AN AMAZING CONFESSION.

Within a month of the events recorded in the preceding chapter, Mrs. Jenwyn and her charge had left Combe Fenton. Anna had conceived a violent dislike to the place, and was restless till she got away from it. After her receipt of Guy Ormsby's letter, which Mrs. Jenwyn had arranged to have mailed from London, she never set foot on the sands of Carthew Bay. It is almost needless to state that the girl Fanny was left behind. She had heard of John Clisby's visit to Rosemount, and she needed no one to tell her why Mrs. Jenwyn had chosen to dispense with her services.
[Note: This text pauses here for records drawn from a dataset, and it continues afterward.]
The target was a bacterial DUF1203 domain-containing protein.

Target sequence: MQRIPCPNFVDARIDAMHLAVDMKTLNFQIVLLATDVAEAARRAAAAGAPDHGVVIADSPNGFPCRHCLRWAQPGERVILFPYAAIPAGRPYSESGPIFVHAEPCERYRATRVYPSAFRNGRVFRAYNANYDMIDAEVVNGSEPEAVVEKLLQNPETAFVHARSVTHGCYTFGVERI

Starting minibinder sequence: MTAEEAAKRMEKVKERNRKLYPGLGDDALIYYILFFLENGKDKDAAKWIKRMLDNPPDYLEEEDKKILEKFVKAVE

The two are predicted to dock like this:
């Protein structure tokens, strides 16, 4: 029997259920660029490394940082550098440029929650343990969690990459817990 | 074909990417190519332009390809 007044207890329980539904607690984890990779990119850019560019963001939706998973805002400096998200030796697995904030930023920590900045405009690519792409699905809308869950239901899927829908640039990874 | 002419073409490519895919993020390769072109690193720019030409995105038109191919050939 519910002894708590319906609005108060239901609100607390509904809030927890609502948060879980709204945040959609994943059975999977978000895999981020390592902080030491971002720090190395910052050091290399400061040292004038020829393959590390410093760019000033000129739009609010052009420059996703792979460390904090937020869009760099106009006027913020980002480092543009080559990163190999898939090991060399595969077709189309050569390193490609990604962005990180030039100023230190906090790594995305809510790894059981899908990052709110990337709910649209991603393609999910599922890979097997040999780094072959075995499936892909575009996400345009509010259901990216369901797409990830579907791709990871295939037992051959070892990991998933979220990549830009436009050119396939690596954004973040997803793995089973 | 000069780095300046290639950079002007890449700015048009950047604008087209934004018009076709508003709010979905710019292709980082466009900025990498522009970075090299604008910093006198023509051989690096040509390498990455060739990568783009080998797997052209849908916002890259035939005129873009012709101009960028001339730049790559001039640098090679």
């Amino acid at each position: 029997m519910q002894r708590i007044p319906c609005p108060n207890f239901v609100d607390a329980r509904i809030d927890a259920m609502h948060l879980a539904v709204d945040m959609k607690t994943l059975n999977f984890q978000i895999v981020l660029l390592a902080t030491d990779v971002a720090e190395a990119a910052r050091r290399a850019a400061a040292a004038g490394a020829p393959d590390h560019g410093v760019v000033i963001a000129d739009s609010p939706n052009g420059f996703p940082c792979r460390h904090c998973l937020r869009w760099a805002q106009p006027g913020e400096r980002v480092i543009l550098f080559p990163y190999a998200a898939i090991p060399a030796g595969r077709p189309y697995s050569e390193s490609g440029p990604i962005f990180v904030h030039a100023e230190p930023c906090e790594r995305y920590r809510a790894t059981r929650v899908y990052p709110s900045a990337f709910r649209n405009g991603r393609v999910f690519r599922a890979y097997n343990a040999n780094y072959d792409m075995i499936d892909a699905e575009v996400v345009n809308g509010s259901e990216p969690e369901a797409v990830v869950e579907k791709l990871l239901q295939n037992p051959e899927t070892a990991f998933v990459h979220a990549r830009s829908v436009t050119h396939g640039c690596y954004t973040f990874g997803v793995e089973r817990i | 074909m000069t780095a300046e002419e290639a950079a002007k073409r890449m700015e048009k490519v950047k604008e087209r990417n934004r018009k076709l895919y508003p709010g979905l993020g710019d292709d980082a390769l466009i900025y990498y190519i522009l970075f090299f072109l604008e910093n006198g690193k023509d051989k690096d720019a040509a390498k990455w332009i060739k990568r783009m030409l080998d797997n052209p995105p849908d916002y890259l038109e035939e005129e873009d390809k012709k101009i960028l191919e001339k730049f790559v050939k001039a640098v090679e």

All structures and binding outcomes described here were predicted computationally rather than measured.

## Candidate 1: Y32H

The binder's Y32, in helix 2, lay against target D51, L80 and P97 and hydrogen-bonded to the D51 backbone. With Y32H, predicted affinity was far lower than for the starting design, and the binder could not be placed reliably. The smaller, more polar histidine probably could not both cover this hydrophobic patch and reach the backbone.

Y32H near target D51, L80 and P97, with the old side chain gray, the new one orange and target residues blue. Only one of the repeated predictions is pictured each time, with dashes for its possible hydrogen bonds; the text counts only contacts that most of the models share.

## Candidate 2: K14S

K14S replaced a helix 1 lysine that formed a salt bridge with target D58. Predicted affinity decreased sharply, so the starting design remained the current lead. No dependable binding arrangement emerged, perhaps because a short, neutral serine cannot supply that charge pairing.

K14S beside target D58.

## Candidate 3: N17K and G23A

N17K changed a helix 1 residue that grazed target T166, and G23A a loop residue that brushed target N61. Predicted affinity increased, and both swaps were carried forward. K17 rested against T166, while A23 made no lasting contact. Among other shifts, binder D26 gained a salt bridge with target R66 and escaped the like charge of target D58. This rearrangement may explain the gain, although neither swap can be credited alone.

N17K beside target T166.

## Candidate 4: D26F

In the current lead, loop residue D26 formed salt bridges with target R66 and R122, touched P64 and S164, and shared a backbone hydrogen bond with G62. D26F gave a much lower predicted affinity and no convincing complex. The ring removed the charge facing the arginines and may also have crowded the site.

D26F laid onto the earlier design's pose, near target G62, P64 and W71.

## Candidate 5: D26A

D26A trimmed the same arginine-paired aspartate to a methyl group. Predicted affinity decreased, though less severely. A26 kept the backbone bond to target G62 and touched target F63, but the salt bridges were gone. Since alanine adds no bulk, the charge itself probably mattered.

A few days before Anna's departure she received the news of her half brother's marriage. The ceremony had been solemnized at the British embassy at Naples, the bride being a Miss Madeline Fenwicke, whose name Anna seemed to remember as that of a visitor at Denham Lodge some three years previously.

In the course of the next four years, at the end of which period we take up their history afresh, Mrs. Jenwyn and her charge found a temporary home in three or four widely different places.

Anna's coming of age, and with it her command of the fortune left her by her father, had made no difference in her simple and inexpensive mode of life. She had had more than enough before for all her needs, and except that she now set aside a considerably larger sum for charitable purposes, the major portion of her income was never drawn upon, but allowed to accumulate untouched in her banker's coffers.

Anna and her brother had met but once since the latter's marriage, and then he brought with him the news of the birth of a daughter.

It was during the time of Anna's sojourn at Dieppe that Drelincourt, when on his way back from London, whither some law business had taken him, made a detour on purpose to see his sister and spend a week with her. He had exiled himself from England, preferring to live abroad, chiefly in Italy, the climate of which seemed to suit both him and his wife, but now and then wintering in Egypt or elsewhere.

But although he and Anna saw so little of each other, he wrote to her regularly once a month, and his letters, chatty, vivacious, and stuffed with news and gossip of one kind or another, made one of the chief pleasures of her quiet existence.

They were the sole link between her and that great, restless, seething world outside her about which she knew so little, and from any closer contact with which she was kept by her constitutional timidity and that distaste for mixing in general society which she found it quite impossible to overcome.